I saw that there was a sort of informal discussion or journal club that was starting up to do with immunology and the brain.
There is, there is. I mean that journal club, that’s a classic bottom up thing…so that’s a group of younger people in the department who have spontaneously pulled themselves together to share awareness and share experience, which is brilliant. I think we ought to as a department try to reciprocate a little bit by asking what can we do top-down to help people. Psychiatry’s quite complex, the brain is very complex, and the immune system is at least as complex as the brain, as far as I can see. So to understand how the immune system interacts with the brain to cause psychiatric disorders is very challenging. And I think it does need people to come together. It’s an example of an area, another area where we’re not really going to deliver as much as we could by working in the traditional small group model. We need more networks. We need to think about where people are located and how people are supported.
And if, for example, the Department wants to push more into the direction of immunology, which I think would be a very good idea, do we need to create more lab facilities? We just started doing that but it’s still a very tiny resource – do we need to seek more strategic partnerships with the considerable strengths that we have in immunology and other departments in the medical school. We are a small department, and I think we will do better if we could just concentrate a bit more on a few big things where we’re already strong but we could be even stronger. If we concentrate on those, and then figure out what can we do in terms of organization to really deliver as much as we can in those areas…basically what I’m about, I think, is just trying to identify a few big things and make sure that we are optimally organized to deliver on them.
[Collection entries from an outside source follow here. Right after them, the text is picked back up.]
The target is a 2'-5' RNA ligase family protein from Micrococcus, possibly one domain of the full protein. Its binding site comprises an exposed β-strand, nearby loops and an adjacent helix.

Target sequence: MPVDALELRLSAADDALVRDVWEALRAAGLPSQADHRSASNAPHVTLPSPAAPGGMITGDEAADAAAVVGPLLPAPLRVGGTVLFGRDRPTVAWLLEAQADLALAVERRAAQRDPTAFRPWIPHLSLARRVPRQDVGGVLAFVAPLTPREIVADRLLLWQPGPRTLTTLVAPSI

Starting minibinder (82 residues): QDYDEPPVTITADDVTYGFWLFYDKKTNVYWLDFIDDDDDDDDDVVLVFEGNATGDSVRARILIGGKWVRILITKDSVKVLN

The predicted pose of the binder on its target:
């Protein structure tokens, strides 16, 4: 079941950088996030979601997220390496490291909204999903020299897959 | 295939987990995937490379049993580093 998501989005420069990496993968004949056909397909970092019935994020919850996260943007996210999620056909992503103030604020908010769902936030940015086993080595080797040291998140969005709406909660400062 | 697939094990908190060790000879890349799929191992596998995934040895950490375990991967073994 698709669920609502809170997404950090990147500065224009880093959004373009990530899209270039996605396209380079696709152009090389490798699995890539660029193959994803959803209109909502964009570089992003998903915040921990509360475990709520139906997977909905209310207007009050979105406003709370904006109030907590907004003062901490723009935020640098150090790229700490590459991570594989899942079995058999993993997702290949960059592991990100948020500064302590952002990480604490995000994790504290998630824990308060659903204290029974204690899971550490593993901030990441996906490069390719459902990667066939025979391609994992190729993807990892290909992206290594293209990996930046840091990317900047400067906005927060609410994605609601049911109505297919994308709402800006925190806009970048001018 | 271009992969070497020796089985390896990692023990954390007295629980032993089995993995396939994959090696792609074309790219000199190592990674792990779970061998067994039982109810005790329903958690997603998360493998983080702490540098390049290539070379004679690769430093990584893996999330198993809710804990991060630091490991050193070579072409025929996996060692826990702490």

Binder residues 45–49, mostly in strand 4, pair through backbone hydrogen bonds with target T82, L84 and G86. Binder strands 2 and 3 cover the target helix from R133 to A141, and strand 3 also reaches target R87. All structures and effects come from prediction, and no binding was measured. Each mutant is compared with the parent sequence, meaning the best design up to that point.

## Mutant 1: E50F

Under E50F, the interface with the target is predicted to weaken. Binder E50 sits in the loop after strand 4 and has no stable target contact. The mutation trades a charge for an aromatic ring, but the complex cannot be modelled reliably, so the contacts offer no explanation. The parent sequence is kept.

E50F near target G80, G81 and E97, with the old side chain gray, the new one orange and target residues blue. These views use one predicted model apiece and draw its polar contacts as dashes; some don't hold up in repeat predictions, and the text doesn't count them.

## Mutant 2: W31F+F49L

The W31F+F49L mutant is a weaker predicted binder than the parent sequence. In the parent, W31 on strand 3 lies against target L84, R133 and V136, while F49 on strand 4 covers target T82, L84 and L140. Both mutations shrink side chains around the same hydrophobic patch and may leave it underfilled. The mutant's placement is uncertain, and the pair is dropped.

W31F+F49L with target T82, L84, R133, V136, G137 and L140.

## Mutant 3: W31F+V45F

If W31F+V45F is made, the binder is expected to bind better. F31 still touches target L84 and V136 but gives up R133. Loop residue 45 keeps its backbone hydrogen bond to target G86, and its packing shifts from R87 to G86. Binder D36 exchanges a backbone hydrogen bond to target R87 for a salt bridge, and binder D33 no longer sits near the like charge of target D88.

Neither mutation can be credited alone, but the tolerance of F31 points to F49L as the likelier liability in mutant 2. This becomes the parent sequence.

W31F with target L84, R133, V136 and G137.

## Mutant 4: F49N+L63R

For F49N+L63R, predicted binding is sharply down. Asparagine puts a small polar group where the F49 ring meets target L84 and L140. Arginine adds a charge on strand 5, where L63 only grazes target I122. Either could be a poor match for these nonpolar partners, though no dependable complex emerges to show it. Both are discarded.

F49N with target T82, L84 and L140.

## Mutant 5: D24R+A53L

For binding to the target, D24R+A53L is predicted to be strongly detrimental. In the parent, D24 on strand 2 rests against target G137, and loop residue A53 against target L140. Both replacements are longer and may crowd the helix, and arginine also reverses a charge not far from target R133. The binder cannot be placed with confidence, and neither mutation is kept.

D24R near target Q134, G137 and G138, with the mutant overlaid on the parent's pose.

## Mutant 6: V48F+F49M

And I think it’s got to work for the younger people and not just look good from the perspective of somebody like me. The young investigators and students are the lifeblood, they are the engine of this department, and actually of Cambridge of a whole, you know. Cambridge would not be ranked where it is as a world university if it weren’t for the quality of the young people who are attracted to the place, so I feel very strongly…(laughs) It’s true! There are many, many examples of that…let’s just say Watson and Crick and leave it at that, right? I mean that’s the classic Cambridge example of a postdoc and a PhD student making a big breakthrough more or less in defiance of what they were supposed to be doing (laughs).
Many thanks and congratulations to Professor Bullmore; we wish him the best of luck in his new position and look forward to the leadership he proposes.